For Mothers Day—Two Mothers—A Poem



Note—This breaks a record for the shortest turn around on re-running a previous entry.  This first ran just last August, but I thought at the time it would make a perfect Mother’s Day post.  So it’s back today.
My wife, Kathy was noodling around on Ancestry.com  and discovered that my birth mother, Margaret High, died last June in Cheyenne, Wyoming. She was 91 years old.
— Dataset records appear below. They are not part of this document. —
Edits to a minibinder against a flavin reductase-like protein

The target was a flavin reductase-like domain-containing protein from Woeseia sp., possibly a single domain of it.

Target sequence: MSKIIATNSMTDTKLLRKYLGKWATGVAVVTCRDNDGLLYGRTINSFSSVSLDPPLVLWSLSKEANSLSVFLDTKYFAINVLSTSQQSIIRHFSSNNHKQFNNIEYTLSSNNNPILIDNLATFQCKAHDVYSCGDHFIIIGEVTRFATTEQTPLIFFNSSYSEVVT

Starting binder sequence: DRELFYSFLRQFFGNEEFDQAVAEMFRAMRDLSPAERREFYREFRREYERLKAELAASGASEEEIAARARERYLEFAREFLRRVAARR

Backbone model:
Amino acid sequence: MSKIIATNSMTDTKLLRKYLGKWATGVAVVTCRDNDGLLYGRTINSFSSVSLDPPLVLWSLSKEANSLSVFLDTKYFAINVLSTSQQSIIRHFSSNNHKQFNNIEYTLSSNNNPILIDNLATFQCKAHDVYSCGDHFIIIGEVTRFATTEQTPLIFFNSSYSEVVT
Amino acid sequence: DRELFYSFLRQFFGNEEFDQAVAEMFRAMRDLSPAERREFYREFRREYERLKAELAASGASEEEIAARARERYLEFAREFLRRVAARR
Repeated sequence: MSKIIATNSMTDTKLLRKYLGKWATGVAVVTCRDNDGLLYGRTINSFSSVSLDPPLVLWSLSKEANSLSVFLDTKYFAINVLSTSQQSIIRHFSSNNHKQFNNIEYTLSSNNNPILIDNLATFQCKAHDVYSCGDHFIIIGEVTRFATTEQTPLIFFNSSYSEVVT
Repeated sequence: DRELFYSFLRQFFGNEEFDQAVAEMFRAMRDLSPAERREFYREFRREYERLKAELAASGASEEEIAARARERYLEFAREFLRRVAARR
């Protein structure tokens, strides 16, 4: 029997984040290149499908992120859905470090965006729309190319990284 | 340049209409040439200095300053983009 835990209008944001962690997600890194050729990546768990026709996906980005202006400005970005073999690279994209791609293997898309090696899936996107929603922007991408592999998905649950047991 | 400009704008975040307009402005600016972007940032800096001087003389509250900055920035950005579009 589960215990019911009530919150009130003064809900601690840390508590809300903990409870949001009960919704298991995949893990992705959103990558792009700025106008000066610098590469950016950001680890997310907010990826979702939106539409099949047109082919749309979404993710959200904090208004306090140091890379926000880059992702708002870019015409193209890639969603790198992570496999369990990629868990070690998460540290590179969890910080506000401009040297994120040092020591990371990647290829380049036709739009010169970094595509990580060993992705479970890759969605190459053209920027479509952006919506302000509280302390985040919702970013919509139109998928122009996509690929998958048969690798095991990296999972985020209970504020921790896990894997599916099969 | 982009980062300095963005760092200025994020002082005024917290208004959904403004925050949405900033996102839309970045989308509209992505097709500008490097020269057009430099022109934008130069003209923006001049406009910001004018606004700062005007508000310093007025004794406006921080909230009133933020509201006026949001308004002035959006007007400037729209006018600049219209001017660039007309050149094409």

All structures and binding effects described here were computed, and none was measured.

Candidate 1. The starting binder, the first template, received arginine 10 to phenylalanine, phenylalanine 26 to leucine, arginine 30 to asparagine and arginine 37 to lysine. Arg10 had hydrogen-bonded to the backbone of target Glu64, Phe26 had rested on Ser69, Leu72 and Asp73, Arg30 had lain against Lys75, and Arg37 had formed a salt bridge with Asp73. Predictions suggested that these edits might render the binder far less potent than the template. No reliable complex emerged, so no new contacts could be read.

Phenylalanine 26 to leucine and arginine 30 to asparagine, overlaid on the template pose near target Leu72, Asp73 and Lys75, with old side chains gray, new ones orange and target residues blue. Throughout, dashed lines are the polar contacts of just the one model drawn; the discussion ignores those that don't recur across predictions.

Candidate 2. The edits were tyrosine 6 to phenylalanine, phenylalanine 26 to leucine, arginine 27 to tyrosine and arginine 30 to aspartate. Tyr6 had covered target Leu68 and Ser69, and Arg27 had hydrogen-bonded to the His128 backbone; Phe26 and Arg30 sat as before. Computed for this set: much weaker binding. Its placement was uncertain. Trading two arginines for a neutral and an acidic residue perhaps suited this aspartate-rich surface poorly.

I never had any contact with her and only discovered her identity through the diligent research by my late brother's ex-wife Arlene Brennan a few years ago.
She came from a pioneering Montana ranching family in aptly named Twin Bridges in the remote high country of the Missouri Brakes.  She served in the Marine Corps during World War II. Four years after coming home she got pregnant and was disowned by her parents—or so we were told in  the myth-tale of our adoption—and  reportedly gave birth to my brother and I all alone and unattended. By prior arrangement W.M. and Ruby Murfin got us within hour of the birth and soon adopted us.

The Murfin family circa 1952--W.M. Murfin, Patrick, Timothy, and Ruby.
It turned out that while we were growing up in Cheyenne, she had taken a job at Frances E. Warren Air Force Base as a telephone operator. There is no indication that it was anything more than coincidence. She never married.
My brother once tried to contact her but she wanted no relationship with us. She .had what seems to me—I could be wrong—a hard, lonely life and we represented the worst moments of it. I respected that decision.
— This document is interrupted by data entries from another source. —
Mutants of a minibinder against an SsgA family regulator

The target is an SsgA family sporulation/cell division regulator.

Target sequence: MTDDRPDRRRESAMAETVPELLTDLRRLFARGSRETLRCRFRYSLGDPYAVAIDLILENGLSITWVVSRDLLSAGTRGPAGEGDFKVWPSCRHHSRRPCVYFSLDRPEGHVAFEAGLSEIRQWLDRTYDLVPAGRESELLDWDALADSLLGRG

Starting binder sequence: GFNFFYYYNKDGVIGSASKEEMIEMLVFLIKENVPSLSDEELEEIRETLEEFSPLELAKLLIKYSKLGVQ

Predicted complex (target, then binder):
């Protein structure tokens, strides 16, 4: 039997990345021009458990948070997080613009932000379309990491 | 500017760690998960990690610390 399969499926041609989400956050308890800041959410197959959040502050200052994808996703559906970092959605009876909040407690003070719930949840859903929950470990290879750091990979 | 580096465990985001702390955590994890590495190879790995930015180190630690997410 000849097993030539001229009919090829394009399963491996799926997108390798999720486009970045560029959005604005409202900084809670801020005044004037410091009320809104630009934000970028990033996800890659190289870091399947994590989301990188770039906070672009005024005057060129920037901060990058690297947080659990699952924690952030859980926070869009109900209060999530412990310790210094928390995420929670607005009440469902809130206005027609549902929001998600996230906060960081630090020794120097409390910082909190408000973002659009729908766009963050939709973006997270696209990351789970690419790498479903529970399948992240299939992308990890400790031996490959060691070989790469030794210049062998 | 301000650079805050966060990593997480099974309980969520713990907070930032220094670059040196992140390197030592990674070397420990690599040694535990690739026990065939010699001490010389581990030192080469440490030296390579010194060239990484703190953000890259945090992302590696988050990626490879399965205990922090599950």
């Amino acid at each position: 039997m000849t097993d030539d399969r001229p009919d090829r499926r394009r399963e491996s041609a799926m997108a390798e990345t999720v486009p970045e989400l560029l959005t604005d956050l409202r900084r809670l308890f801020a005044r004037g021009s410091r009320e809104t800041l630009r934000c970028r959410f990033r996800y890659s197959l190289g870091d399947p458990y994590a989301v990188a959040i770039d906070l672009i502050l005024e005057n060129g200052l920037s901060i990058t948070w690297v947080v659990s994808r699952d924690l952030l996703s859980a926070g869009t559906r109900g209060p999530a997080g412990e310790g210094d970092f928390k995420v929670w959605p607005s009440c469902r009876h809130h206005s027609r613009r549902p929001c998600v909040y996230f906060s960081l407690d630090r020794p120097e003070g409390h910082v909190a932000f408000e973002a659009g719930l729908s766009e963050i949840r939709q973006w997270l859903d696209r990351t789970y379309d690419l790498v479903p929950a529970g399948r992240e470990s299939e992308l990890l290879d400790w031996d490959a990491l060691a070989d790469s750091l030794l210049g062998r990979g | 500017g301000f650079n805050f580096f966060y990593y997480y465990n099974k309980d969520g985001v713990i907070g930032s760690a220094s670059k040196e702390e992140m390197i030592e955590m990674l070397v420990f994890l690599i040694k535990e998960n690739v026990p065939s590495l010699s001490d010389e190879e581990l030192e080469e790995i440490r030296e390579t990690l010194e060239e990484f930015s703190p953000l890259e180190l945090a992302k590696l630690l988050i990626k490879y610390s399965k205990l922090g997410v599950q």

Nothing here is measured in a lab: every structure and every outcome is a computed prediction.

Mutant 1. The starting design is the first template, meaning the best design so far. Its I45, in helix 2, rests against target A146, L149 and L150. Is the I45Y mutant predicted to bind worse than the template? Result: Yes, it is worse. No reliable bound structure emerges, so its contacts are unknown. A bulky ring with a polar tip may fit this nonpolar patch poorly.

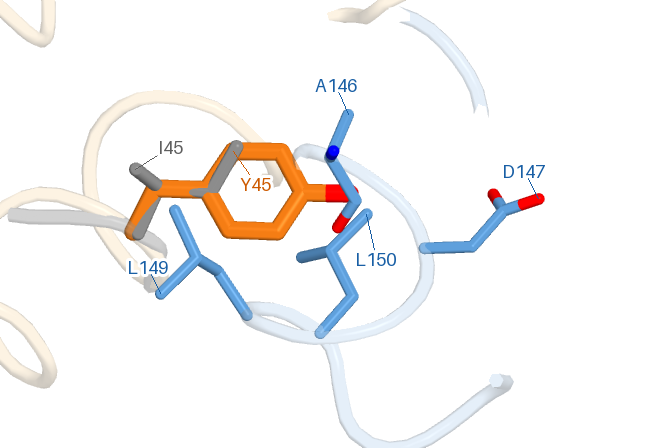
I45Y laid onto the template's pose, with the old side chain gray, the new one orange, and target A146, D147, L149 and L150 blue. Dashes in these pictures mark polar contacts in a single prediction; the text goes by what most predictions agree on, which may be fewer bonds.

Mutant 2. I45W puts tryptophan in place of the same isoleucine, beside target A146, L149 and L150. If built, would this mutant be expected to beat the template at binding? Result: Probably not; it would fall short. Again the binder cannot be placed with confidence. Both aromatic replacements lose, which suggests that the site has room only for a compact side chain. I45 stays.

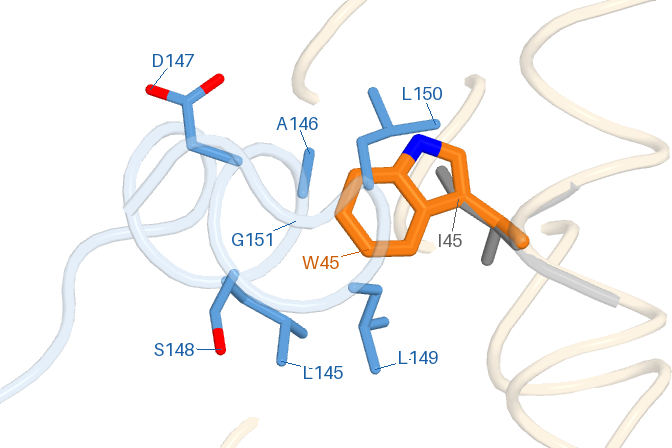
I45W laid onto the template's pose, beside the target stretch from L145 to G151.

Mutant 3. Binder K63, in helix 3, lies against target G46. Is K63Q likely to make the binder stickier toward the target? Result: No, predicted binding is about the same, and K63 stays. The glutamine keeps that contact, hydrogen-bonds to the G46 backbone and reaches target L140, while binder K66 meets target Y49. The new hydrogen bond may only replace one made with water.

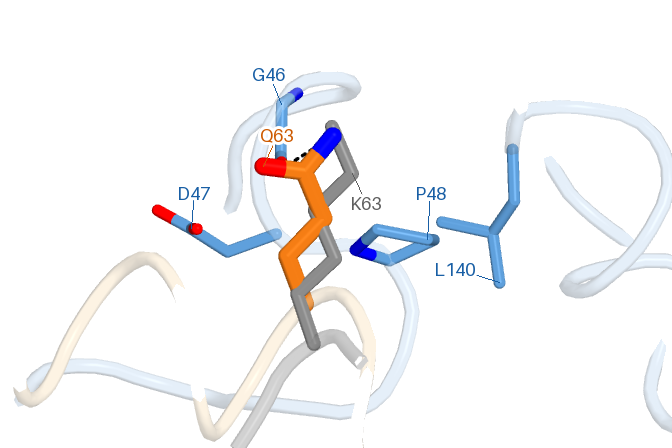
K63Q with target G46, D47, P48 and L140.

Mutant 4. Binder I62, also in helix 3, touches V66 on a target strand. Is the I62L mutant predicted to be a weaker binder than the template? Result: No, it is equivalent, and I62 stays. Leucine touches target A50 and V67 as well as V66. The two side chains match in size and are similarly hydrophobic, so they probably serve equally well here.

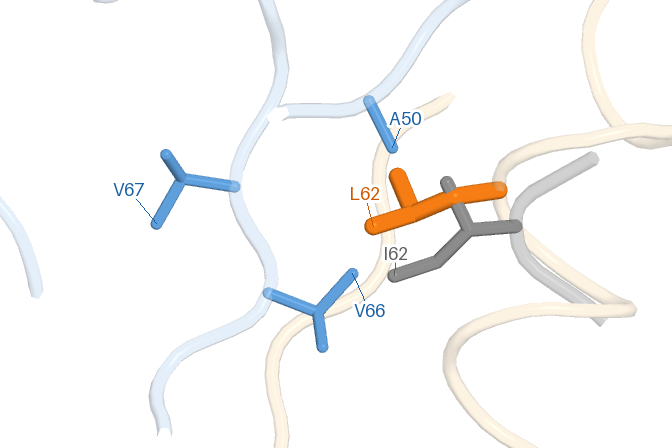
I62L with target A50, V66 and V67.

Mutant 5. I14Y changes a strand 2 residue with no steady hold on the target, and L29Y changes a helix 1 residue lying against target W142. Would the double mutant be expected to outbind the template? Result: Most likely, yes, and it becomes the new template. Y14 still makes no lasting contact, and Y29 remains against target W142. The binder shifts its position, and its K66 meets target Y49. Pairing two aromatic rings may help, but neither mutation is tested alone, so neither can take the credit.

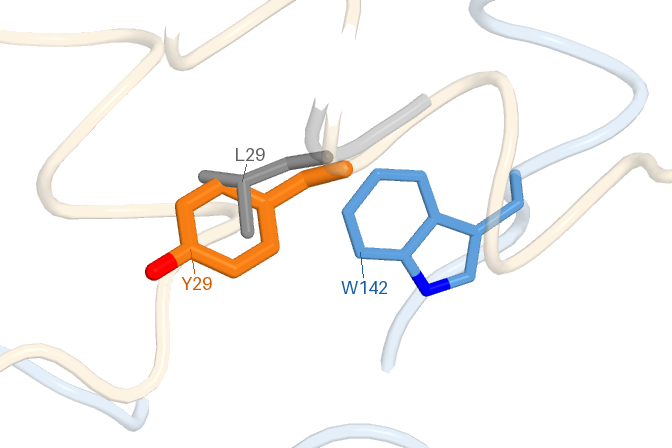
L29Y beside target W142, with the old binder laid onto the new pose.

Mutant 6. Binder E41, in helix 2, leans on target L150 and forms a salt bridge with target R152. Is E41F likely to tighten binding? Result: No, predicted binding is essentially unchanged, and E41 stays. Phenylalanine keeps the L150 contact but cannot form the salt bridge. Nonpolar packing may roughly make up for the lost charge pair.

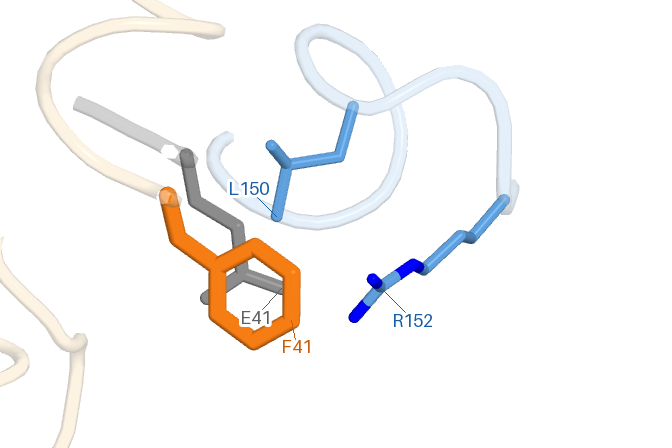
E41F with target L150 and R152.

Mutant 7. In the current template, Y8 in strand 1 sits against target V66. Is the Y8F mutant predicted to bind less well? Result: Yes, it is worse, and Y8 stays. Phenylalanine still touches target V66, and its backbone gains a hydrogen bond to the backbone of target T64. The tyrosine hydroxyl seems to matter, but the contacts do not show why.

In my fantasy Ruby and Margaret High meet at the coffee shop in Cheyenne's Plains Hotel--the nicest place in town--white table cloths on a Saturday afternoon


Two Mothers

I wonder if they would have liked each other
            or had anything to say
            if they had met for coffee and pie
            on a Saturday afternoon
            at the Plains Hotel Coffee Shop
            each maybe in a summer dress,
            faux pearls and clip-on earrings,
            white gloves for sincerity and probity.

After the pleasantries and forced smiles
            would they have fallen into awkward silence,
            each eying the other for signs of pity or remorse,
            blowing clouds of cigarette smoke
            and wishing the black coffee with sugar
            was a vodka highball?

Could they fall to chatting like old school girls
            having just two boys between them,
            boys given by one and ransomed by the other,
            babes that shattered one family
            and filled the void of an aching heart in other,
            children that crushed one dream,
            and raised impossible expectations in another?